The Sahra Wagenknecht alliance was founded. This year the new party wants to run in four elections. Before that happens, many bureaucratic hurdles still have to be overcome.

The two party leaders: Amira Mohamed Ali and Sahra Wagenknecht.

Kira Hofmann / Imago

It is a historic day for Sahra Wagenknecht. The former left-wing politician sits in a bright red costume in front of the blue wall at the Berlin federal press conference. Wagenknecht has nothing less in mind than to completely turn the German party landscape upside down. This Monday, following months of announcements, a new party was finally founded that bears her name: Alliance Sahra Wagenknecht – Reason and Justice (BSW).

The namesake forms a dual leadership with the former left-wing parliamentary group leader in the Bundestag, Amira Mohamed Ali. The new party wants to run in the European elections in June and in three state elections in East Germany in the fall. Until then, Wagenknecht and her colleagues still have to overcome a few hurdles, not just organizational ones.

There were 44 founding members, says Wagenknecht. These included former members of the Left Party and other democratic parties, doctors, professors, entrepreneurs and theologians. Wagenknecht presents the former left-wing MP and financial expert Fabio De Masi and the former mayor of Düsseldorf Thomas Geisel, who only left the SPD the day before following forty years of membership, as the top candidates for the European elections. Wagenknecht managed to pull off a surprise with both personalities. “The political competitors are nervous, and they have every reason to be,” says De Masi.
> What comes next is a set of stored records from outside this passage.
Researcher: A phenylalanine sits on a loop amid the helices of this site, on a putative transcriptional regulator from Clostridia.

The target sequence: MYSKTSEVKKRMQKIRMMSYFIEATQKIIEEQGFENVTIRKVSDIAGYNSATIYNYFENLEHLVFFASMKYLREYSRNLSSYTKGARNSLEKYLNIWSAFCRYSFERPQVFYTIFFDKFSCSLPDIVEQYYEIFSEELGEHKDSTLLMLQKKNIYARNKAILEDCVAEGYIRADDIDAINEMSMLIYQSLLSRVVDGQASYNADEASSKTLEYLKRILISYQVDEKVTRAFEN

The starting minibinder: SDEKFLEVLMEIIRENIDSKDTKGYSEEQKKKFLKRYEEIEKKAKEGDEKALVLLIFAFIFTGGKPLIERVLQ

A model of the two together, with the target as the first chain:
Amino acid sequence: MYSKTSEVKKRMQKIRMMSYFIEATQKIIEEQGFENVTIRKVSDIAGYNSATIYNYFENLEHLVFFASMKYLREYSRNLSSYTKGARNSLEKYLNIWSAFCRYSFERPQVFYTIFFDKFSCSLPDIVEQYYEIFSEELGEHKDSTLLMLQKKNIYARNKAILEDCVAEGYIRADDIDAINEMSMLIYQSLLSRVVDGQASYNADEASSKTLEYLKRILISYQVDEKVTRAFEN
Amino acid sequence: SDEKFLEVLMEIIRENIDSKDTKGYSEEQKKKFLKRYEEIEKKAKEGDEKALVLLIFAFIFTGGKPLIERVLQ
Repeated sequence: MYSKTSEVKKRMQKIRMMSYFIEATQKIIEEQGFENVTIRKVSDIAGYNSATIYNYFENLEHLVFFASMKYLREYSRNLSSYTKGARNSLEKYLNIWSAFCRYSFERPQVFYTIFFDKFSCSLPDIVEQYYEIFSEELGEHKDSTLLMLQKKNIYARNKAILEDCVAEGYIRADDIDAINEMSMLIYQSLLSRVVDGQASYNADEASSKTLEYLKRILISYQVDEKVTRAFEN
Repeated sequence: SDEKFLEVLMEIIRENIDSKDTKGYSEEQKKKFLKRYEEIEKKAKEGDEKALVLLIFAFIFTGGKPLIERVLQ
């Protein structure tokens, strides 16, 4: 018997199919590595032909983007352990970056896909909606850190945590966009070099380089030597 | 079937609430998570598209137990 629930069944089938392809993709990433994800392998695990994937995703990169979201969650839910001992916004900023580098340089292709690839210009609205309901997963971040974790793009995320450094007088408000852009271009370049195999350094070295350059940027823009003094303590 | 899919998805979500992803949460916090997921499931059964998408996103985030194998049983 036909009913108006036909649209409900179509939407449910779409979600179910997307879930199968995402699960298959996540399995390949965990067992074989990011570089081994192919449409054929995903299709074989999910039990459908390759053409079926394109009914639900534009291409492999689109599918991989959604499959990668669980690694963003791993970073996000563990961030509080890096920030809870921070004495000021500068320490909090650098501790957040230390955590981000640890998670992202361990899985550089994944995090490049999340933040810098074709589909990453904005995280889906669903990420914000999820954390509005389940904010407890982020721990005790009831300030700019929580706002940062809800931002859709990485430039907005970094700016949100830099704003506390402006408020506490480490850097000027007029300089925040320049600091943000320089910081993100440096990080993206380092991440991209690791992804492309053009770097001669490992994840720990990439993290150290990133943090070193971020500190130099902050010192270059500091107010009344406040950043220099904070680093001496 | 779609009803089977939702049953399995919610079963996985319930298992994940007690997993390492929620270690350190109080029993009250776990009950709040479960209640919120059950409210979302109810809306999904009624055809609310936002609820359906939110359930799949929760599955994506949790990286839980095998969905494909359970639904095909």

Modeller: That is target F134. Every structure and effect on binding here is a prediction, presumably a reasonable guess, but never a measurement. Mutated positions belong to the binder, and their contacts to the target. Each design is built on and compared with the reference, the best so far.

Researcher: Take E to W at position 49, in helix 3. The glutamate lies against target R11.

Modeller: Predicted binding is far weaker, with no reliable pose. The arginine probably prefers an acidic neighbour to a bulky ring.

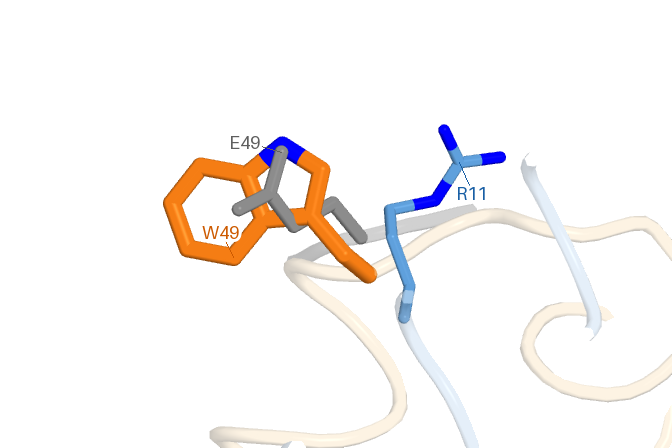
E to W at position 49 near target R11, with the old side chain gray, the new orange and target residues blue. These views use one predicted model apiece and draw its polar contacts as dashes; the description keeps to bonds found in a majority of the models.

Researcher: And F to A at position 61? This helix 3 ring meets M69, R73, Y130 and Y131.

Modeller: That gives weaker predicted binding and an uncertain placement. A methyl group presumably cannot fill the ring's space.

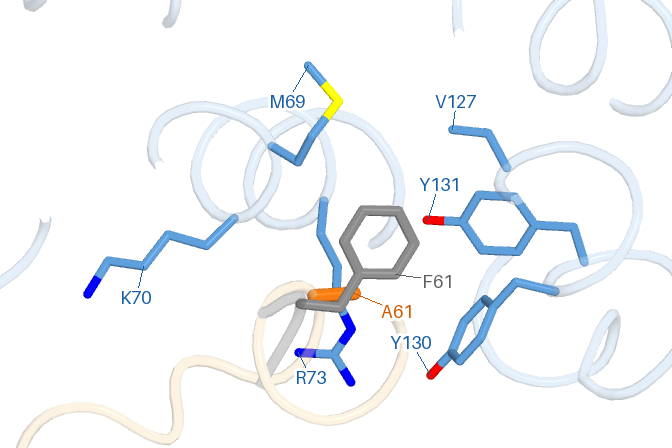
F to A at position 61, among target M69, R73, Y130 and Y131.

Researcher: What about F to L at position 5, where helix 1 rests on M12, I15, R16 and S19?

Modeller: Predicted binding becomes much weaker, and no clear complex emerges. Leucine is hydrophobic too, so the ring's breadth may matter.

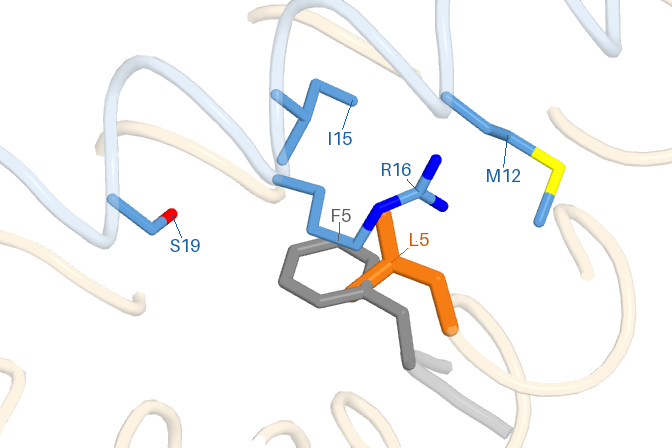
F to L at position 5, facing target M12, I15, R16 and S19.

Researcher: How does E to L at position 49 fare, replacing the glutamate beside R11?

Party membership is made difficult

For Wagenknecht, who says she is having a hard time with organizational issues, there is still a lot to do before the party is on the ballot. For months, the leadership group has been dealing with the legal intricacies of party law and is working on statutes and financial regulations.

A party needs an arbitration committee, a program committee and of course members. But according to Wagenknecht there is a luxury problem. There are many interested parties who want to become members. But joining the party shouldn’t be that easy. “We have to be careful that we don’t fall into the trap of young parties,” says Wagenknecht. That’s why we pay close attention to who becomes a member.

This is intended to prevent troublemakers, troublemakers and political self-promoters from overrunning the new party and exploiting it for their own purposes. There should be no direct switch from the AfD to the Wagenknecht party. In an initial batch, 450 members were accepted, reports Wagenknecht.

First of all, the official founding party conference is planned for the end of January in a former cinema in Berlin. There is no developed party program yet, only the founding statutes of the BSW association as the party’s predecessor.

Thousands of signatures need to be collected

In order to even be able to run, the party’s supporters first have to fan out and collect signatures – 4,000 for admission to the European elections and 1,000 each to be able to run in the elections in Thuringia, Saxony and Brandenburg. The signature lists must then be handed over to the federal returning officer or the state returning officer. Only then can candidates be nominated. “I am very confident that I will be able to run in all East German elections with complete state lists,” says Wagenknecht.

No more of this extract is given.